Instructor: Dr. Nozer D. Singpurwalla
An introduction to the paradigms for forecasting using regression and time series
analyses. The role of conditional expectation and inverse probability as a foundation for
the structure of regression and time series models. Time series as realizations of
stochastic processes such as the autoregressive and the moving average. Techniques of
time series analysis. The structure of dynamic linear models and Kalman filter models
and their role in time series analysis and forecasting. The control of filtered processes via
the principle of maximization of expected utility. Examples, applications and case
studies. Prerequisite: Math 33, Stat 201-2 or equivalent.

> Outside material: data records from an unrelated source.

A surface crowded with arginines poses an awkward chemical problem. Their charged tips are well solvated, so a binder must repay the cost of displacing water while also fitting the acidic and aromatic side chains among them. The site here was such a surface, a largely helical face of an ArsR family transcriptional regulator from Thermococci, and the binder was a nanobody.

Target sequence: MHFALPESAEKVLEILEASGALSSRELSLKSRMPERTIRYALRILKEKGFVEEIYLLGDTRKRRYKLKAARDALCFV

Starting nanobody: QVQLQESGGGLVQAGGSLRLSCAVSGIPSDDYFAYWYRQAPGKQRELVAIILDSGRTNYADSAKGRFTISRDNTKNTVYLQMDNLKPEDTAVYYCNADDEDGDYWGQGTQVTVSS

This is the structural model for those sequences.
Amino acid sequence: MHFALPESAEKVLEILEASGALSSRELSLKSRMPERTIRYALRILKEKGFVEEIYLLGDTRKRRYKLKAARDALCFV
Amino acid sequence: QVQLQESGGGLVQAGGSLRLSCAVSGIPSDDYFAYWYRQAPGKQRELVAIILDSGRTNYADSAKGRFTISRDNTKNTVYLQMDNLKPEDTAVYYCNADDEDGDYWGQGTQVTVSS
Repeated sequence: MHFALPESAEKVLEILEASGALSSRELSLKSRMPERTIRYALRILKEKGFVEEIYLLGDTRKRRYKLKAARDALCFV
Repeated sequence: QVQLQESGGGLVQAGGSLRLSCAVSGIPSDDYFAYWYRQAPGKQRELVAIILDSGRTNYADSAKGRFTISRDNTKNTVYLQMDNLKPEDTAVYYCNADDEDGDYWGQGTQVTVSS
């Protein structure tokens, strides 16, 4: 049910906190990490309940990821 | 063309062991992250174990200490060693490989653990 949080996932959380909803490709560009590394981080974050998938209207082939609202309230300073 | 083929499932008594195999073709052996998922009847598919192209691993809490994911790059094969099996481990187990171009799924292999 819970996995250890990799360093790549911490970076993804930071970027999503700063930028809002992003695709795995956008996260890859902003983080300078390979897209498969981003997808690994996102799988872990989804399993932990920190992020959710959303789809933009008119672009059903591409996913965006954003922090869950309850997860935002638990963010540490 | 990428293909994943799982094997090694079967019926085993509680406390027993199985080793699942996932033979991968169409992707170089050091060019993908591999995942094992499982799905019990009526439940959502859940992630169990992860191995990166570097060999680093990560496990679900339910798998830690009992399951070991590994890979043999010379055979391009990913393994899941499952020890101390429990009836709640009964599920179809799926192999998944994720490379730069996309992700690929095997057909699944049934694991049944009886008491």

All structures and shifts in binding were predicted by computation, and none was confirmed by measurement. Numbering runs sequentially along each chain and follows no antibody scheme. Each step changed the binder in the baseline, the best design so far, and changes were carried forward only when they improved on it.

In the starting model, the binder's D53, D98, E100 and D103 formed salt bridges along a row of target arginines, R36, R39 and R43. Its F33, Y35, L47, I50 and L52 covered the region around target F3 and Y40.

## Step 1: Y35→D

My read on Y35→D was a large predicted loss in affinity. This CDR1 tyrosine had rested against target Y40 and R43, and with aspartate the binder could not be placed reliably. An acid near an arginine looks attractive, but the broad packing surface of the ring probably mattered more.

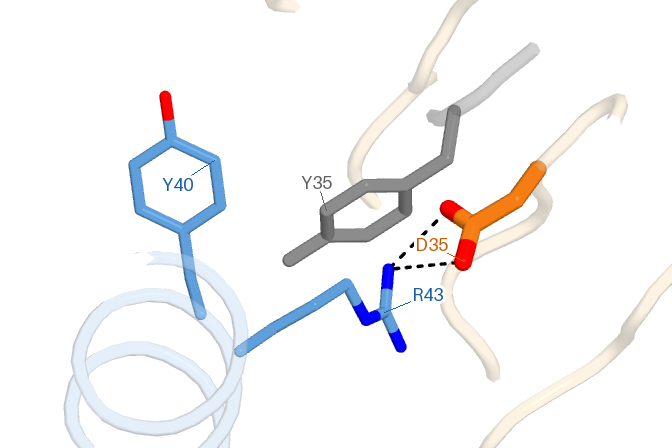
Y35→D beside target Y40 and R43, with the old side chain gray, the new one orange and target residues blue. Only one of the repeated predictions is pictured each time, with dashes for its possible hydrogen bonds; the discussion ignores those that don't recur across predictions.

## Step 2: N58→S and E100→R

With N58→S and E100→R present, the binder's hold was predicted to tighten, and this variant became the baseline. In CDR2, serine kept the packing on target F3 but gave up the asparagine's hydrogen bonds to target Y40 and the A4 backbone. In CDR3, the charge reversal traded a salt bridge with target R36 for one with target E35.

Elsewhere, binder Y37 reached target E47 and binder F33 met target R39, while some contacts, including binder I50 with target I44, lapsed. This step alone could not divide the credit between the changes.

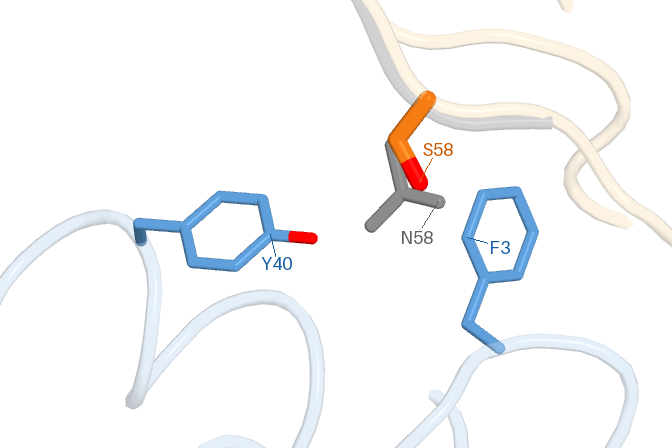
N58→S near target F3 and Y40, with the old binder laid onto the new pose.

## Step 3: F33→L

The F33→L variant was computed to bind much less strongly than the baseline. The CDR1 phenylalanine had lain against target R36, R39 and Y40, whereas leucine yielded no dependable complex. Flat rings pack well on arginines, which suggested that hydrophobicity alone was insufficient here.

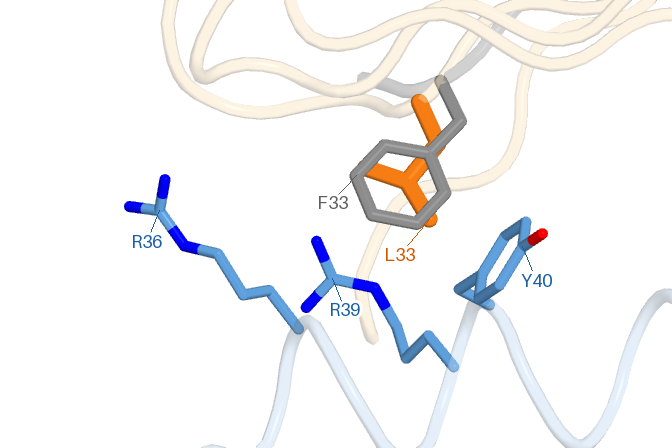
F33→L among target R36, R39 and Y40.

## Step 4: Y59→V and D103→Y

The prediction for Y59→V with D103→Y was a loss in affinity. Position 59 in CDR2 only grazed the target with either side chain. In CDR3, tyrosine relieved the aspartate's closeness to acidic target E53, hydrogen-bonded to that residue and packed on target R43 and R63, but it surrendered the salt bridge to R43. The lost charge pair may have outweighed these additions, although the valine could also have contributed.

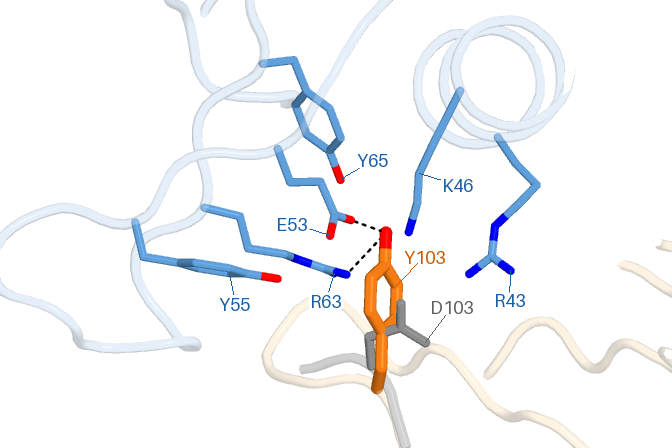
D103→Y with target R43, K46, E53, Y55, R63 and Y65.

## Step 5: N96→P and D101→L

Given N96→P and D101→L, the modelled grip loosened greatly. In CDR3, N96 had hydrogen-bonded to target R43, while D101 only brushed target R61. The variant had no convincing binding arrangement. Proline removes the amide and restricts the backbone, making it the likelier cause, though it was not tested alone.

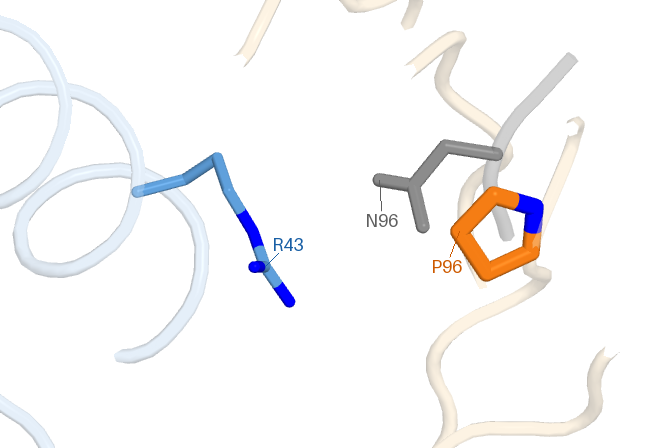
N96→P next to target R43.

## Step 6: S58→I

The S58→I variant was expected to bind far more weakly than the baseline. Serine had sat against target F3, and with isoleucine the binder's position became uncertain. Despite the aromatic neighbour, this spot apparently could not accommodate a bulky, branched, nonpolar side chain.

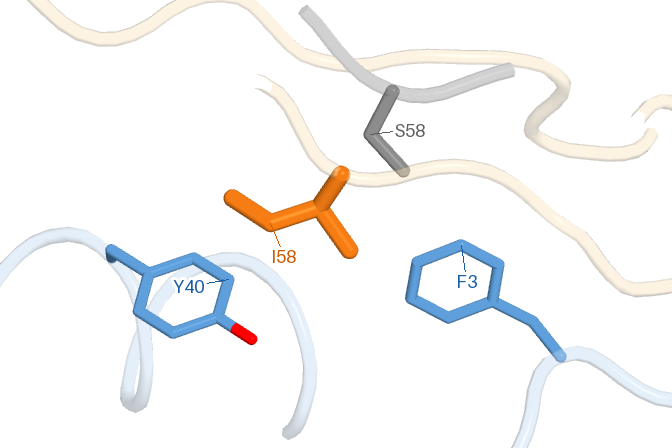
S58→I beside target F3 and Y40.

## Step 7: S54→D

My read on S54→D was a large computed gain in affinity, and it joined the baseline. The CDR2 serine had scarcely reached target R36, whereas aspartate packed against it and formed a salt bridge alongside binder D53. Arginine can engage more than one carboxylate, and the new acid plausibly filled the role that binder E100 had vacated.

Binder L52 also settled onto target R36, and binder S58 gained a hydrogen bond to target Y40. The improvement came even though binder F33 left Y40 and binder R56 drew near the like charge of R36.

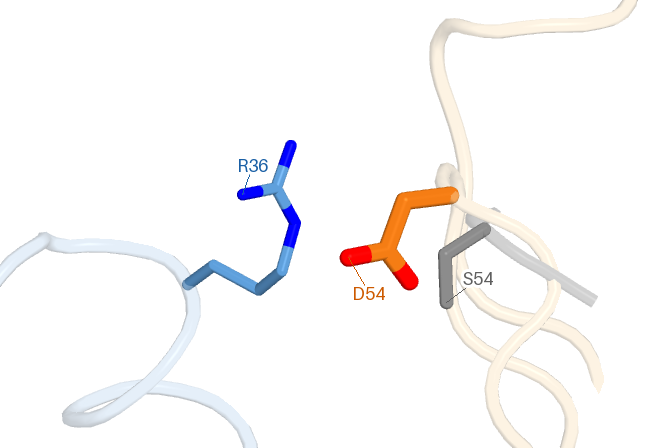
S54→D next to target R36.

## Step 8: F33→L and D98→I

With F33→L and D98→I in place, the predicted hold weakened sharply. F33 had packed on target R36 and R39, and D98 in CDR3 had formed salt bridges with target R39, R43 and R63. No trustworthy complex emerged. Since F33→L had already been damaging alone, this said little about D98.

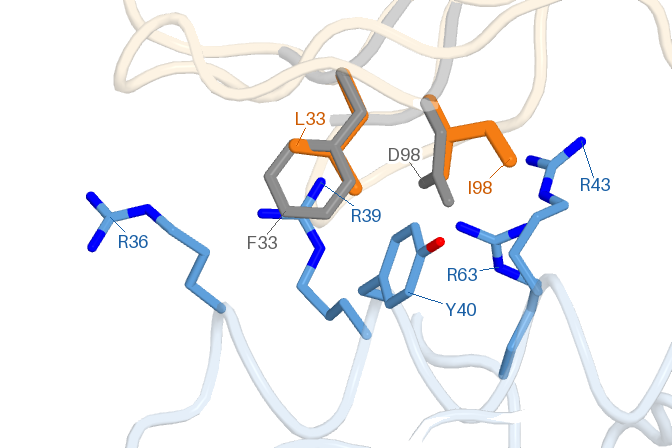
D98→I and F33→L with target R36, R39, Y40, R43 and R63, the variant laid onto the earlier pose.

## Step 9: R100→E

Stat 288. Modern Theory of Survey Sampling. Thursdays, 6:10pm-8:40pm.
Instructor: Dr. Promod Chandhok
The main objectives of the course are to provide a rigorous treatment of sampling theory
and its applications. With this background the student can modify the existing theory,
develop new theory, and better understand its applications. The prerequisite for the class
is Statistics 287, or equivalent. Statistics 287 introduces simple random sampling with
and without replacement, systematic sampling, unequal probability sampling with and
without replacement, ratio estimation, difference estimation and regression estimation.
This course will introduce the following areas: sampling and subsampling of clusters;
multistage sampling; double sampling; repetitive surveys; errors of response and
nonresponse and some ways of dealing with them, and; small-area estimation.